Give back exactly the lines of the entries below from the line with "Starting minibinder, 82" to the line with "Structure prediction before", inclusive, and only those.

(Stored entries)
####################
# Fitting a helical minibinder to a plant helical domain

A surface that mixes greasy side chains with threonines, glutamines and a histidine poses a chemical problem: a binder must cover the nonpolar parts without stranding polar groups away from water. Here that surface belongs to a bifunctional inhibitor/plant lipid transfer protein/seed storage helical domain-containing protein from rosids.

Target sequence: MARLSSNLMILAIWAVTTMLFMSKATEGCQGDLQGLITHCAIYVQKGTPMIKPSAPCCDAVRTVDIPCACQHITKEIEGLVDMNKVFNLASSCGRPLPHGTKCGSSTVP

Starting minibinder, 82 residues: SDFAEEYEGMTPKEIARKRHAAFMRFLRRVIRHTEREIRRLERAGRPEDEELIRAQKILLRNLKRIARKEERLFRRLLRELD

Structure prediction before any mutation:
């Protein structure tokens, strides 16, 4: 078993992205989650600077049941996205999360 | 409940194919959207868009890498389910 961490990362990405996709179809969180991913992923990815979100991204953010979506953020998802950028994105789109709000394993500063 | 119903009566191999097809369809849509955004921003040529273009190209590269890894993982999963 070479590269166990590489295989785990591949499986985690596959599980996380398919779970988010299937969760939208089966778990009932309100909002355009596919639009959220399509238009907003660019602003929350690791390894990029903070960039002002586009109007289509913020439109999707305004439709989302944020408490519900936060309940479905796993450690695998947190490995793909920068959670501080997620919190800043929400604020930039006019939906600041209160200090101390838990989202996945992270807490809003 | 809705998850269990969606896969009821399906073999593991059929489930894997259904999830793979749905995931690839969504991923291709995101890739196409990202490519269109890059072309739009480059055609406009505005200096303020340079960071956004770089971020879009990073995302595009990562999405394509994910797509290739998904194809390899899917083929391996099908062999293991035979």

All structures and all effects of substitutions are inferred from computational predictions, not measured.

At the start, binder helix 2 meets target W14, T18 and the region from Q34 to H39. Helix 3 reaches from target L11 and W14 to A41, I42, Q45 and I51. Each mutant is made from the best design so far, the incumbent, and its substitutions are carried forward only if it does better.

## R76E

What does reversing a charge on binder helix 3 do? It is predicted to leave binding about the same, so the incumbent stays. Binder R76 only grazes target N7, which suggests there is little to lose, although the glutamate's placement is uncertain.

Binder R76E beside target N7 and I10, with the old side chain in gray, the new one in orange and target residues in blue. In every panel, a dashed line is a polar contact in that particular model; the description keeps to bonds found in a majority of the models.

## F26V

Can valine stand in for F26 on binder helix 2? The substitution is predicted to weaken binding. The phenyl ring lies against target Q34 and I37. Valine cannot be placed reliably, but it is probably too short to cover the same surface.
####################
ANSWER SECTION:
Starting minibinder, 82 residues: SDFAEEYEGMTPKEIARKRHAAFMRFLRRVIRHTEREIRRLERAGRPEDEELIRAQKILLRNLKRIARKEERLFRRLLRELD

Structure prediction before any mutation:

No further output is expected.